Ferrari, Renault, McLaren and Williams noted their intention to protest the verdict on the eve of last weekend’s 70th Anniversary Grand Prix at Silverstone.
They had until Wednesday morning to decide if they wanted to continue with their action which would involve lawyers at the FIA’s Court of Appeal.
The four teams were keen to understand if there could be other parts on the Racing Point machine which are identical to the 2019 Mercedes. It is also understood they do not believe the verdict to be severe enough.
But Ferrari and Renault – the latter’s initial protest led to the FIA investigation – will now go it alone, with McLaren saying on Tuesday night: “McLaren Racing has decided not to appeal the decisions of the FIA stewards in relation to Renault’s protests of Racing Point.
“The team welcomes the stewards’ decisions and findings in this case and importantly that the FIA has demonstrated that transgressions of the rules will be investigated and punished.

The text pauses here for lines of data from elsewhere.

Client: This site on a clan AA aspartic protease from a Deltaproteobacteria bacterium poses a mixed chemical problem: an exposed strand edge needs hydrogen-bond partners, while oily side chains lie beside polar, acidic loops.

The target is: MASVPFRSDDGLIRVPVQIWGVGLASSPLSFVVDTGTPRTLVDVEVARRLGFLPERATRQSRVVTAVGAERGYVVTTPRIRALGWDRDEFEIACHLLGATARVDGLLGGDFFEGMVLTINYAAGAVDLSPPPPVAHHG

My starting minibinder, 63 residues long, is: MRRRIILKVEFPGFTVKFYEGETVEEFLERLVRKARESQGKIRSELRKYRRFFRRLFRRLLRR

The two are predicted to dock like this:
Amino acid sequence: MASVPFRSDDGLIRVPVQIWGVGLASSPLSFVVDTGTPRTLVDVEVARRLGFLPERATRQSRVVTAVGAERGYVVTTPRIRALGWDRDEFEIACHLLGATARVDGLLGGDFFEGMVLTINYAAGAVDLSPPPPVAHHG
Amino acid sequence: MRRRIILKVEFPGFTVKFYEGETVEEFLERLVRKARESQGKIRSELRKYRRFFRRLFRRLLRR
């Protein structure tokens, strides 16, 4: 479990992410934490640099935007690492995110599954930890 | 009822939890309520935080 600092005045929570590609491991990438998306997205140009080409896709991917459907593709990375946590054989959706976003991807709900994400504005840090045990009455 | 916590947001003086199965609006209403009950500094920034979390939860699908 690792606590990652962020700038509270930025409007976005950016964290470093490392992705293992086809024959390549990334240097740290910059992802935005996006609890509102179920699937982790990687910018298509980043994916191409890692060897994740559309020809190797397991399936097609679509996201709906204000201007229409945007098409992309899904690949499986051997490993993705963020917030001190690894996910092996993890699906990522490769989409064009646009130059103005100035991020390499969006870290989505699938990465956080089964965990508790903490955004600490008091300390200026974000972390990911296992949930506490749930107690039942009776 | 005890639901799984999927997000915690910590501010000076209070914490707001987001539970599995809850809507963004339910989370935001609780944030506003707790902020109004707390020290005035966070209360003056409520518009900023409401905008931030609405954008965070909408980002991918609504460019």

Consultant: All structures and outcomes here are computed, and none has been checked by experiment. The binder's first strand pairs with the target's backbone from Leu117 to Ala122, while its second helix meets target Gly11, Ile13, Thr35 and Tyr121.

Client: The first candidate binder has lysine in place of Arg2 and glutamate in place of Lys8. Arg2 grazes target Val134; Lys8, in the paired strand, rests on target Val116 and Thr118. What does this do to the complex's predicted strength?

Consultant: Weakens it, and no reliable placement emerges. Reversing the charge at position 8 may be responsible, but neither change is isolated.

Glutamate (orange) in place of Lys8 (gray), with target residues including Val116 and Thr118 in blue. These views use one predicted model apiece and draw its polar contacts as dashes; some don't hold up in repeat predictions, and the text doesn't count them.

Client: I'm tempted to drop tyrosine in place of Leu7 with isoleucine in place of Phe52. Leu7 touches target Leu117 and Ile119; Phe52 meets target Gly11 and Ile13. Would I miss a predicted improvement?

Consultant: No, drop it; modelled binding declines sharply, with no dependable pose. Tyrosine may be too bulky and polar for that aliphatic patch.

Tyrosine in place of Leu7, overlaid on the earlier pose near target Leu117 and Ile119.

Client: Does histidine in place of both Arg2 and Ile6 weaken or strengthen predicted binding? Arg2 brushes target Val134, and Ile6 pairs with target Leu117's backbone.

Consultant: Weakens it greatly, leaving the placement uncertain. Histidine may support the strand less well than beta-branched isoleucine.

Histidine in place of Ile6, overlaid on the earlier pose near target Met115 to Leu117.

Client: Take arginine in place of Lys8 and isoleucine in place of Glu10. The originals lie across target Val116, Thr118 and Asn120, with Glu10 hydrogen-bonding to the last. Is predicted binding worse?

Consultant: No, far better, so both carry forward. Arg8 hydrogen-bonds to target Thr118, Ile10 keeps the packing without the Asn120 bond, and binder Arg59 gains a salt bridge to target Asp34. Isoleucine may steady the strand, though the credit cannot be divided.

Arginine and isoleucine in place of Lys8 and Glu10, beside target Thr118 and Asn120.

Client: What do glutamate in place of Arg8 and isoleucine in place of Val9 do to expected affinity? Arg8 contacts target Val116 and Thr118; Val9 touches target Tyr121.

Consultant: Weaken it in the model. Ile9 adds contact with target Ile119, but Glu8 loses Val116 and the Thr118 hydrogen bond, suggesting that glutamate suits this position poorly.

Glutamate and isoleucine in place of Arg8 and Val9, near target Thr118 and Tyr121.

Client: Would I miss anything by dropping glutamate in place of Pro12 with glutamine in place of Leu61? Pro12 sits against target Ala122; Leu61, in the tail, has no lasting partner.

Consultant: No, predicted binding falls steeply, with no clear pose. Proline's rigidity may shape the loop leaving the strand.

“Moreover, McLaren Racing is pleased that the FIA will further clarify the sporting and technical regulations to protect Formula One as a sport where teams are clearly defined as constructors, and removes the potential that the Formula One world championship includes cars that are, in effect, copies of other competitors.
“Additionally, McLaren Racing respects the decisions of Ferrari and Renault to pursue their appeals and will follow proceedings with interest.”
Mercedes were dragged into the row after it emerged they had supplied a complete set of 2019 brake ducts to Racing Point on January 6.
It was also established that they provided Racing Point with computer-aided design models for the parts which assisted them in building this year’s car, dubbed the ‘Pink Mercedes’.
F1’s governing body ruled that the transfer of brake ducts from Mercedes to Racing Point did not constitute a “significant breach of the sporting regulations” and the sharing of data was within the rules.
Speaking after last Sunday’s race at Silverstone, Mercedes team principal Toto Wolff said: “If someone thinks we have done something wrong then they should protest, and we are happy to go to court.
“Our reputation is very important but it is intact. We have not been protested. We have done nothing wrong.”